(Exercise input begins)

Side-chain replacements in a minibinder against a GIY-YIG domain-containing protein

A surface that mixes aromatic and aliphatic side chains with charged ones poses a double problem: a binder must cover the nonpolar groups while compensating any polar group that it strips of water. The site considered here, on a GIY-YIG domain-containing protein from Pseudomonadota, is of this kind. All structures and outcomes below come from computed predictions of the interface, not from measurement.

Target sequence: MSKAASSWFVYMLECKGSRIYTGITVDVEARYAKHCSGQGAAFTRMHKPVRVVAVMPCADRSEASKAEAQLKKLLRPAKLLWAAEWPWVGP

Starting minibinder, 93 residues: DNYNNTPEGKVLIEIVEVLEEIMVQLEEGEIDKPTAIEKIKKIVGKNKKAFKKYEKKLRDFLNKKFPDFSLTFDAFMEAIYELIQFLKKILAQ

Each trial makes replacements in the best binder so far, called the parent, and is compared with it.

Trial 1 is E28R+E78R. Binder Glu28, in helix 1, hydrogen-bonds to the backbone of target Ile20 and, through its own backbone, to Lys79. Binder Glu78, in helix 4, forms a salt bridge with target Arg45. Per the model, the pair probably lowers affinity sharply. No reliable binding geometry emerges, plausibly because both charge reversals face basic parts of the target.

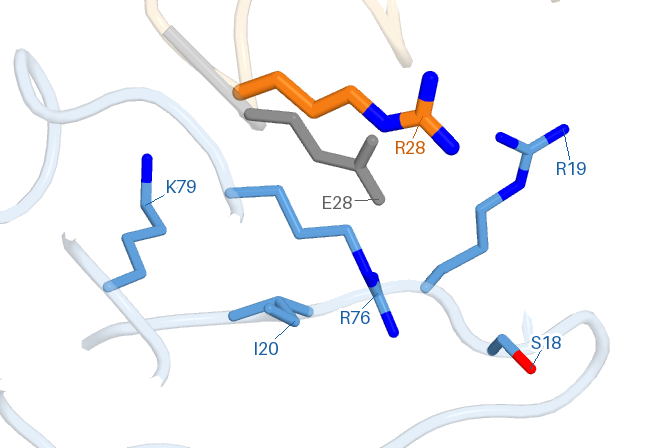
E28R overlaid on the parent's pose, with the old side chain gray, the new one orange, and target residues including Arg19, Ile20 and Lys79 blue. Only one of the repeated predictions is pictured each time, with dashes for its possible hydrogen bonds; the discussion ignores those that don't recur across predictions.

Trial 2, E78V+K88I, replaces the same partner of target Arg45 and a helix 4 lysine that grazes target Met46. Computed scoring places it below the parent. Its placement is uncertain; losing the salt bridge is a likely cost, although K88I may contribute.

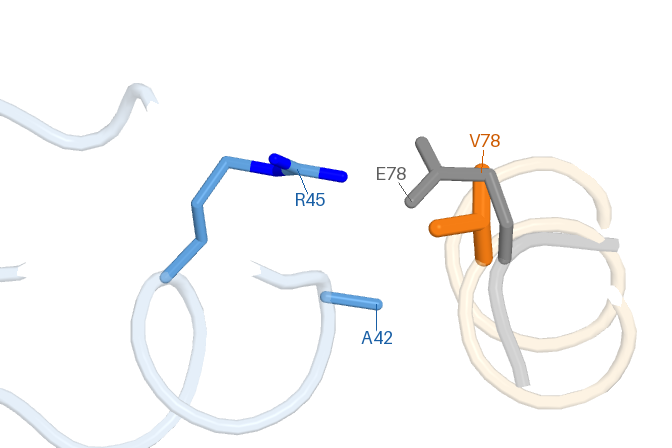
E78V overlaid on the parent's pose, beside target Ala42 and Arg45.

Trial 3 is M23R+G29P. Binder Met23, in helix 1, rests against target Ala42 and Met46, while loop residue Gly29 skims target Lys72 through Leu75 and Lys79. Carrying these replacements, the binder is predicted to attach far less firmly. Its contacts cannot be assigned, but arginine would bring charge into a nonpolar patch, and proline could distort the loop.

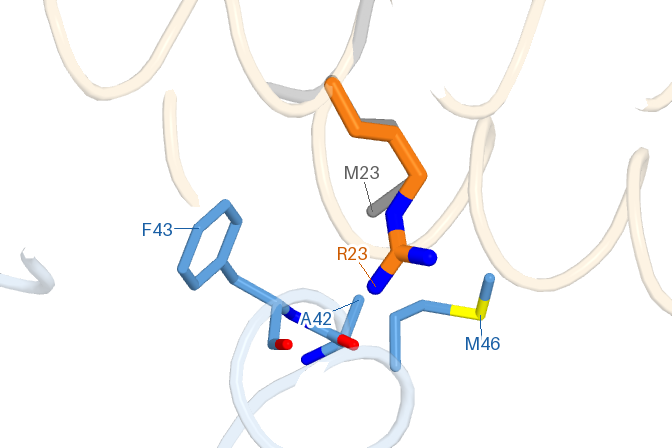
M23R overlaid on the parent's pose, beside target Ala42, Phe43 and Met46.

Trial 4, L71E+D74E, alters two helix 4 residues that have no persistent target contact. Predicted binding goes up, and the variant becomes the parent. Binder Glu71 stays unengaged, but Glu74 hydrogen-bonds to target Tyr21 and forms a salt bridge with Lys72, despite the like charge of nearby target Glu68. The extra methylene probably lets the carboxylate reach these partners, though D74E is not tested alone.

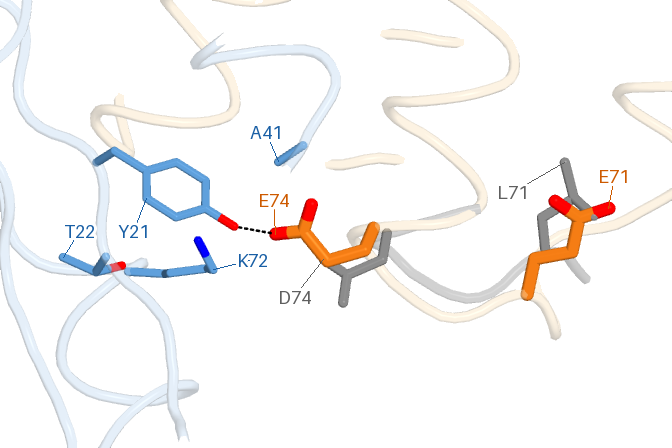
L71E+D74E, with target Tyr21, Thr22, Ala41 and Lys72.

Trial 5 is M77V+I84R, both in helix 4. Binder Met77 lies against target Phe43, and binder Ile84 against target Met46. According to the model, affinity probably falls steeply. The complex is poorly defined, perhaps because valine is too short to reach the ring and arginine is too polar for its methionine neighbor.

(Exercise input ends)

Transcribe every entry above exactly as it stands, but skip the images.

Side-chain replacements in a minibinder against a GIY-YIG domain-containing protein

A surface that mixes aromatic and aliphatic side chains with charged ones poses a double problem: a binder must cover the nonpolar groups while compensating any polar group that it strips of water. The site considered here, on a GIY-YIG domain-containing protein from Pseudomonadota, is of this kind. All structures and outcomes below come from computed predictions of the interface, not from measurement.

Target sequence: MSKAASSWFVYMLECKGSRIYTGITVDVEARYAKHCSGQGAAFTRMHKPVRVVAVMPCADRSEASKAEAQLKKLLRPAKLLWAAEWPWVGP

Starting minibinder, 93 residues: DNYNNTPEGKVLIEIVEVLEEIMVQLEEGEIDKPTAIEKIKKIVGKNKKAFKKYEKKLRDFLNKKFPDFSLTFDAFMEAIYELIQFLKKILAQ

Each trial makes replacements in the best binder so far, called the parent, and is compared with it.

Trial 1 is E28R+E78R. Binder Glu28, in helix 1, hydrogen-bonds to the backbone of target Ile20 and, through its own backbone, to Lys79. Binder Glu78, in helix 4, forms a salt bridge with target Arg45. Per the model, the pair probably lowers affinity sharply. No reliable binding geometry emerges, plausibly because both charge reversals face basic parts of the target.

E28R overlaid on the parent's pose, with the old side chain gray, the new one orange, and target residues including Arg19, Ile20 and Lys79 blue. Only one of the repeated predictions is pictured each time, with dashes for its possible hydrogen bonds; the discussion ignores those that don't recur across predictions.

Trial 2, E78V+K88I, replaces the same partner of target Arg45 and a helix 4 lysine that grazes target Met46. Computed scoring places it below the parent. Its placement is uncertain; losing the salt bridge is a likely cost, although K88I may contribute.

E78V overlaid on the parent's pose, beside target Ala42 and Arg45.

Trial 3 is M23R+G29P. Binder Met23, in helix 1, rests against target Ala42 and Met46, while loop residue Gly29 skims target Lys72 through Leu75 and Lys79. Carrying these replacements, the binder is predicted to attach far less firmly. Its contacts cannot be assigned, but arginine would bring charge into a nonpolar patch, and proline could distort the loop.

M23R overlaid on the parent's pose, beside target Ala42, Phe43 and Met46.

Trial 4, L71E+D74E, alters two helix 4 residues that have no persistent target contact. Predicted binding goes up, and the variant becomes the parent. Binder Glu71 stays unengaged, but Glu74 hydrogen-bonds to target Tyr21 and forms a salt bridge with Lys72, despite the like charge of nearby target Glu68. The extra methylene probably lets the carboxylate reach these partners, though D74E is not tested alone.

L71E+D74E, with target Tyr21, Thr22, Ala41 and Lys72.

Trial 5 is M77V+I84R, both in helix 4. Binder Met77 lies against target Phe43, and binder Ile84 against target Met46. According to the model, affinity probably falls steeply. The complex is poorly defined, perhaps because valine is too short to reach the ring and arginine is too polar for its methionine neighbor.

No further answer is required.